By Norihiko Shirouzu, Edward Taylor and Nick Carey
Carmakers have big plans for their next generation of factories: smarter designs, artificial intelligence and collaborative robots building a wide range of vehicles on the same line
The plants will also feature a component they say is the secret ingredient to flexible manufacturing: humans.
SAIC-GM’s factory in Shanghai, which opened in 2016, is one of the world’s most advanced auto plants, assembling Buick minivans and Cadillac sedans and SUVs, including the CT-6 plug-in hybrid for U.S. consumers.
GM’s Shanghai plant is expected to eventually produce new electric vehicles, primarily for the Chinese market, executives have said.
The plant, which GM operates with Chinese partner SAIC Motor Corp Ltd, feels almost like a scene from a Star Wars film, with battalions of machines quietly working in self-directed harmony.
Collaborative robots, or “cobots,” painted matte green and unrestrained by the steel cages that surround their larger industrial cousins, are being programmed to work alongside humans on the line. One unusual operation advanced models now handle is installing gears in transmissions.
“They can actually feel; they can pick up a gear set (and) mesh the gear into a transmission,” Paul Buetow, GM’s China manufacturing chief, said on a recent tour of the plant. The robots reduce strain on humans and improve quality and consistency.
Globally, automakers are embracing Industry 4.0 — a term coined by German manufacturers for the digitalization and automation of assembly processes — and the consensus is that fewer people will be required in future factories. But humans will still be needed.
“This is not about cutting head count,” said an insider familiar with industry efforts to upgrade and streamline auto plants in the United States, China and Europe.
The focus instead is on improving flexibility and efficiency between machines and humans as automakers figure out how to build multiple models — powered by gas engines, electric motors, or both — in the same factory.
“It’s not just blood and sweat that goes into manufacturing on an assembly line,” said United Auto Workers president Dennis Williams. “It’s critical thinking that automation can’t replicate.”
DOING THE DIRTY WORK
A new generation of cobots is working alongside humans at General Motors Co plants from Shanghai to Orion Township, Michigan.

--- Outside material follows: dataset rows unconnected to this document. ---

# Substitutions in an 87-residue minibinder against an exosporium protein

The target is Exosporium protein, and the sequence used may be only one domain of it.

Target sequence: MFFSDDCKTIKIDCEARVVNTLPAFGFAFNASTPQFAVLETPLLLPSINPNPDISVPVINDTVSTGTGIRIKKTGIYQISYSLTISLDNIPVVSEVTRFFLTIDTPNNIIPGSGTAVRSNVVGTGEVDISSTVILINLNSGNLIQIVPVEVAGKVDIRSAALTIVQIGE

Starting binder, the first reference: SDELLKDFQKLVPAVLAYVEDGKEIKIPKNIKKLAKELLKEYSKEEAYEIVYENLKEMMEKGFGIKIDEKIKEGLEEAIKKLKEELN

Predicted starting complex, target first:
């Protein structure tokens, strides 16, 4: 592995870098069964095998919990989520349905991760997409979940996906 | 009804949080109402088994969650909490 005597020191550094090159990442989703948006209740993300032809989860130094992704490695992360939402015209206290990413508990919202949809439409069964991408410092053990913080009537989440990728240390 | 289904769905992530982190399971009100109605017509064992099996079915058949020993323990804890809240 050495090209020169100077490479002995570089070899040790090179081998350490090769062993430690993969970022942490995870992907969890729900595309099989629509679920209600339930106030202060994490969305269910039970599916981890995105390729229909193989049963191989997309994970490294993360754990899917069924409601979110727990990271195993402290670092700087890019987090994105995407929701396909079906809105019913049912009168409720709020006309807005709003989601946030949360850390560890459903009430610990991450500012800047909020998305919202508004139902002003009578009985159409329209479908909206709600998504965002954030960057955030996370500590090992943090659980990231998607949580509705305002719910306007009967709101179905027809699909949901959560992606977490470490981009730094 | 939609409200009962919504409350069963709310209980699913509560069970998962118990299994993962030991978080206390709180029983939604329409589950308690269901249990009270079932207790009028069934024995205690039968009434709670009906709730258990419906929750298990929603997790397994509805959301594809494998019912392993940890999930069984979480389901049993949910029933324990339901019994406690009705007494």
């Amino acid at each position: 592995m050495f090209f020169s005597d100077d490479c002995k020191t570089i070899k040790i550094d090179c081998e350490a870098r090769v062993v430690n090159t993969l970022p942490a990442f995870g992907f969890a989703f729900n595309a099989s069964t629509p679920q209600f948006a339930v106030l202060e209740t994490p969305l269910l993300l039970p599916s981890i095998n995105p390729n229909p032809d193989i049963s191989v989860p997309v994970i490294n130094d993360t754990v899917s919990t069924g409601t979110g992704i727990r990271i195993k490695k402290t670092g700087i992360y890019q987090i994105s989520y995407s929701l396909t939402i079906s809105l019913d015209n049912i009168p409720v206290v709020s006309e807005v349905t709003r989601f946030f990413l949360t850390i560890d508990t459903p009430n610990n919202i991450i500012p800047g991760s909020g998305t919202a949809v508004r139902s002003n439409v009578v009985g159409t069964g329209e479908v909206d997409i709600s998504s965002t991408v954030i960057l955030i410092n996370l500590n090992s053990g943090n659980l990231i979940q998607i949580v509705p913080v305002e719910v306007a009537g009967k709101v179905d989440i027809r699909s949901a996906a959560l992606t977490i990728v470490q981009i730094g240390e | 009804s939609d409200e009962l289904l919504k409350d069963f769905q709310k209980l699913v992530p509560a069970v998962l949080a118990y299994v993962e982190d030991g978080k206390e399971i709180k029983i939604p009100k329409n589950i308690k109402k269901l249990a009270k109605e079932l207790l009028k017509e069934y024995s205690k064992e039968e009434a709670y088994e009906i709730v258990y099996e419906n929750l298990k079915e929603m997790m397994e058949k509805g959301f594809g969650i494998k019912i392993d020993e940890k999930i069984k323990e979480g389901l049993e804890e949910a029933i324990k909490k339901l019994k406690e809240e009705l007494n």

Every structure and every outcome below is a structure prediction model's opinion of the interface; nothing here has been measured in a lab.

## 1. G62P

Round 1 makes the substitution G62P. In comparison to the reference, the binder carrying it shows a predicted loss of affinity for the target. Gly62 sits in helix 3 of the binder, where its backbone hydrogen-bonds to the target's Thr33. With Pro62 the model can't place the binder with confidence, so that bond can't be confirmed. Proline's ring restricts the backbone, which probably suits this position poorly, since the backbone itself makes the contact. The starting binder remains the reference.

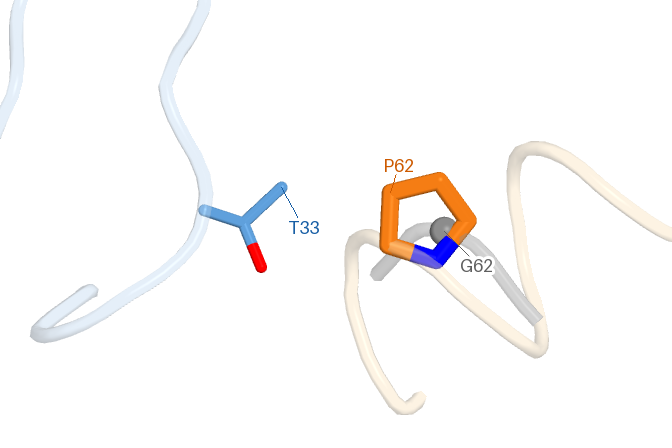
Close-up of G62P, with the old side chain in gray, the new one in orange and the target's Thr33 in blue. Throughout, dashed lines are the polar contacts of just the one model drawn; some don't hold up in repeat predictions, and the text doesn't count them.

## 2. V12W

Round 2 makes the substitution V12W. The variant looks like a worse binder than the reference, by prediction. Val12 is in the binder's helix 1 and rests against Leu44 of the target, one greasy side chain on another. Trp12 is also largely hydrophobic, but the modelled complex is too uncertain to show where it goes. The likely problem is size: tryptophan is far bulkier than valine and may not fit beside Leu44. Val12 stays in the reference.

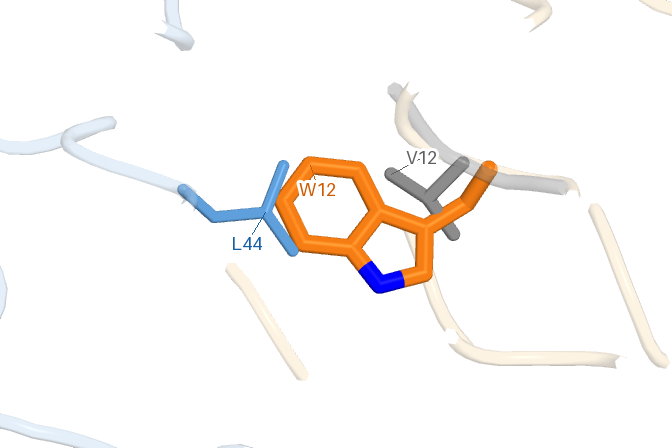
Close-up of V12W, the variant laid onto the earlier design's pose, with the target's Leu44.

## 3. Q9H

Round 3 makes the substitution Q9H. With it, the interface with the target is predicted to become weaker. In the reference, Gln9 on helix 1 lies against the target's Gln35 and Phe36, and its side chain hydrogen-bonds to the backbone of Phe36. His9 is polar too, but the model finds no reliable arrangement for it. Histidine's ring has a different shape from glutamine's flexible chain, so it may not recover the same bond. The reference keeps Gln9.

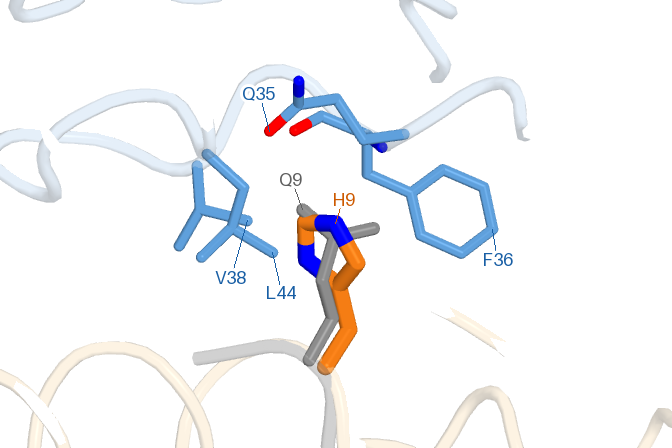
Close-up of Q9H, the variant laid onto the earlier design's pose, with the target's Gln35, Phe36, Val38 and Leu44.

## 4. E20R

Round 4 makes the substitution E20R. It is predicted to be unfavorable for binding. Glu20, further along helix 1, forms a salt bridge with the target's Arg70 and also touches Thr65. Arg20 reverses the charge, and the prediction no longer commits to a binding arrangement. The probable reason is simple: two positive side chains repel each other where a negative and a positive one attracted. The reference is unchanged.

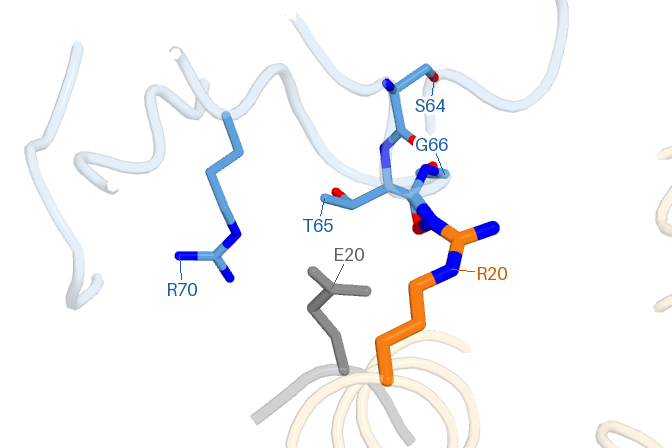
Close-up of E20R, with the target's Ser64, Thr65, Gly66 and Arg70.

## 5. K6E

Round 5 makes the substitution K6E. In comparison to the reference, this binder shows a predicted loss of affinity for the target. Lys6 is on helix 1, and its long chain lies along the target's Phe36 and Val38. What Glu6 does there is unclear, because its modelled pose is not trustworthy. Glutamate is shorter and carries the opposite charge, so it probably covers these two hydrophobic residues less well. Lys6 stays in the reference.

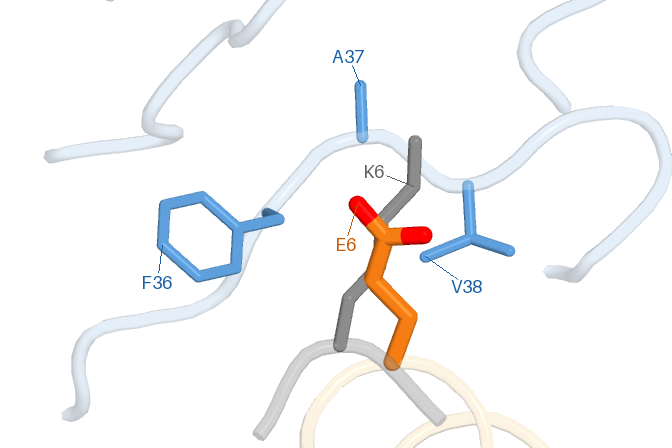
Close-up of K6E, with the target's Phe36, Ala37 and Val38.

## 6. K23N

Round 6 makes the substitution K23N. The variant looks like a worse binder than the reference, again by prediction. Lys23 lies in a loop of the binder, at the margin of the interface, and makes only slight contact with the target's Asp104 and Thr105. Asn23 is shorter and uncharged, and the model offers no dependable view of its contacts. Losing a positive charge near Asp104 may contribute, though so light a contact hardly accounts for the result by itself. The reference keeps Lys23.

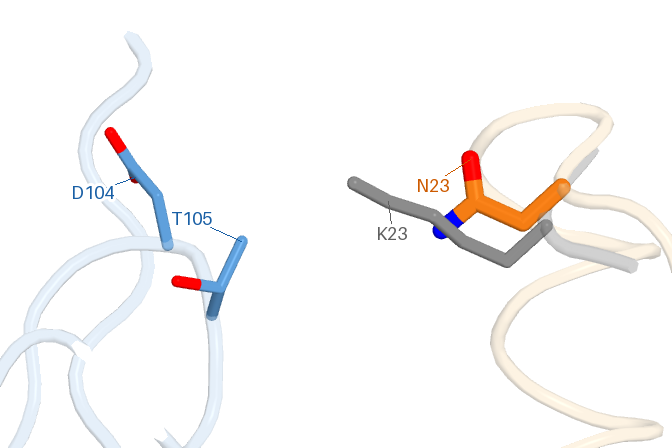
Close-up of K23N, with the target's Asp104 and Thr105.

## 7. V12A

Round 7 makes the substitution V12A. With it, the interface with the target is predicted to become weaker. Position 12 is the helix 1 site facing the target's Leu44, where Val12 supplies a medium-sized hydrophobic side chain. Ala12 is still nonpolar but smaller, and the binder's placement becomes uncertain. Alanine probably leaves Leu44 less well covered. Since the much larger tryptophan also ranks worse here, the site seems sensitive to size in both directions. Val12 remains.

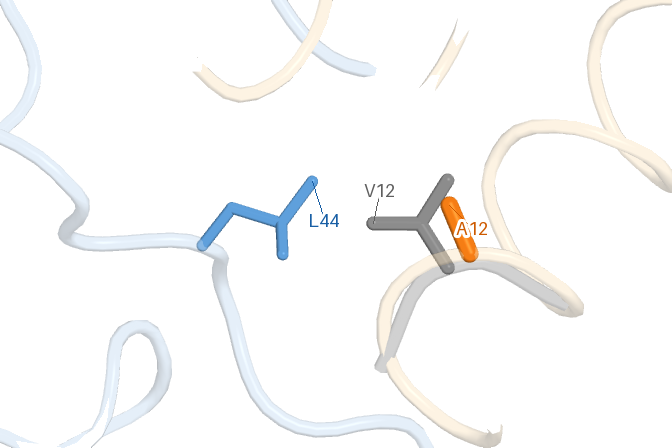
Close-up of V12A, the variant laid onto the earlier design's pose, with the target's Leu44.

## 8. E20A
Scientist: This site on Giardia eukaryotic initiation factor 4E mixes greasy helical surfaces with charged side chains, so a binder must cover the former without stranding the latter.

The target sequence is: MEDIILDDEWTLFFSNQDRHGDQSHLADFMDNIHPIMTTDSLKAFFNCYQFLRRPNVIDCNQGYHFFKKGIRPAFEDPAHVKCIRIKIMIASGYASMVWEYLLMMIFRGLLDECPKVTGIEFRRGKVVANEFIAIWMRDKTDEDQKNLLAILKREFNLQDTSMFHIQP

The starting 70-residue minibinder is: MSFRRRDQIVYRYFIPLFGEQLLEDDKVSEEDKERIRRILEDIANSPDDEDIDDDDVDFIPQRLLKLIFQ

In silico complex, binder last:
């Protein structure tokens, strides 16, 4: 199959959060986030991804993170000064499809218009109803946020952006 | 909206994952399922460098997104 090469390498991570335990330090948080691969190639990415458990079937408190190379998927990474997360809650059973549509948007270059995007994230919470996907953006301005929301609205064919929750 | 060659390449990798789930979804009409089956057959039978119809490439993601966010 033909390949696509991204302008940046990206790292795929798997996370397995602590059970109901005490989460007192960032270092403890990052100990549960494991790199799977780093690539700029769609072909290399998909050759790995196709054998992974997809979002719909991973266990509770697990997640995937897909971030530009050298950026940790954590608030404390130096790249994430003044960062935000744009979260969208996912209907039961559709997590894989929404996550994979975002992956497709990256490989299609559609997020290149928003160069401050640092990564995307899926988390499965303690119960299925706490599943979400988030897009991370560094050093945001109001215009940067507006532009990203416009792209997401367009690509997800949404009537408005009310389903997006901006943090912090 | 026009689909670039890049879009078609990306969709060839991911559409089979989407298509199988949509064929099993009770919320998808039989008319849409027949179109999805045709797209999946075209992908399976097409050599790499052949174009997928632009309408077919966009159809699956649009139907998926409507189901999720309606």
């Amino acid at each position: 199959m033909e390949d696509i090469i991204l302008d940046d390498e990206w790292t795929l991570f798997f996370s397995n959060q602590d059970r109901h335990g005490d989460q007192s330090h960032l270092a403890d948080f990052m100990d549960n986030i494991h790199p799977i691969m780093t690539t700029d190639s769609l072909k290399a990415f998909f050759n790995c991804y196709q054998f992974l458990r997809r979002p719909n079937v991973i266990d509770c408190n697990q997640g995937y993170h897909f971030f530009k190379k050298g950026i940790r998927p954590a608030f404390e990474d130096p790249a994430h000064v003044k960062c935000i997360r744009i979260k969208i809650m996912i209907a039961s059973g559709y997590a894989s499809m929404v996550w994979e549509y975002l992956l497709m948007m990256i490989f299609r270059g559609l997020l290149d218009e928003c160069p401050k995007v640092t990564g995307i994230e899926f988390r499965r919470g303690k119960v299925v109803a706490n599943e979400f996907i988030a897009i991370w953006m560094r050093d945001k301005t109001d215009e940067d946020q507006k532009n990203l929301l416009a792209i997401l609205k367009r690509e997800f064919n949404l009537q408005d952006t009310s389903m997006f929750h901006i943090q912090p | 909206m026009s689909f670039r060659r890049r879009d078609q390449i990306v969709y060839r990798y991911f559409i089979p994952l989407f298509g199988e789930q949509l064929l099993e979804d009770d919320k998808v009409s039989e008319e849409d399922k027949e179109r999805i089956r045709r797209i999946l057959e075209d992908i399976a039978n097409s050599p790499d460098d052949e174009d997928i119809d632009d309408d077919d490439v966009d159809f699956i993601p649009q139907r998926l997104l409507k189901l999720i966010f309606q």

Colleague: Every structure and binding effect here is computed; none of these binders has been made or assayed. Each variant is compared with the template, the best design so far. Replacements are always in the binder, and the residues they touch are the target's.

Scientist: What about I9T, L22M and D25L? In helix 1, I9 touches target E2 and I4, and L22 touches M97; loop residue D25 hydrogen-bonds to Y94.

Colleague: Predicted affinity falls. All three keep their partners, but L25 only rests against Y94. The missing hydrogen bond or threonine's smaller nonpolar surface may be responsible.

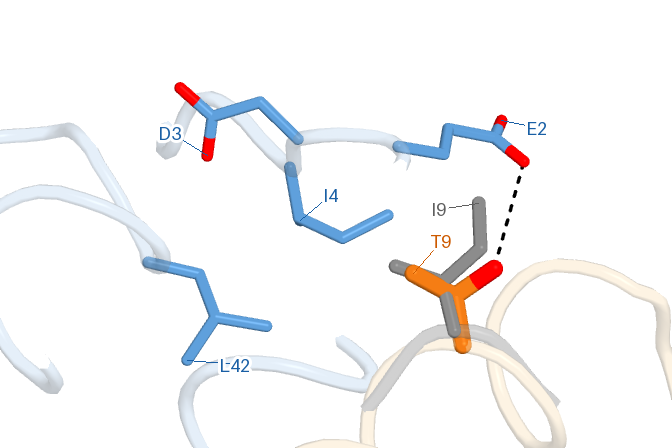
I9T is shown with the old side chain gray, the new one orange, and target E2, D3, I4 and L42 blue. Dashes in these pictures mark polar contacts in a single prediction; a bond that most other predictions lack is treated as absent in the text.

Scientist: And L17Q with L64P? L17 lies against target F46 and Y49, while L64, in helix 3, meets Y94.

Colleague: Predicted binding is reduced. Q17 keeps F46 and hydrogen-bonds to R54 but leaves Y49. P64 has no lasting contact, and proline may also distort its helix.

The Orion plant, north of Detroit, is one of the industry’s most flexible. It builds three models on one line: The gas-engine Chevrolet Sonic, the battery-powered Chevrolet Bolt EV and the self-driving Cruise AV.
More than 800 robots work there, including a half-dozen cobots painted green to denote they can safely operate around humans.
The machines handle the “dirty, dull, difficult and dangerous” tasks while people do the work requiring dexterity and intelligence, says Marty Linn, GM’s principal engineer for robotics.
In one section of the plant, cobots glue protective pads onto headliners, a tough job for humans because the glue is heated to scalding temperatures before it is applied.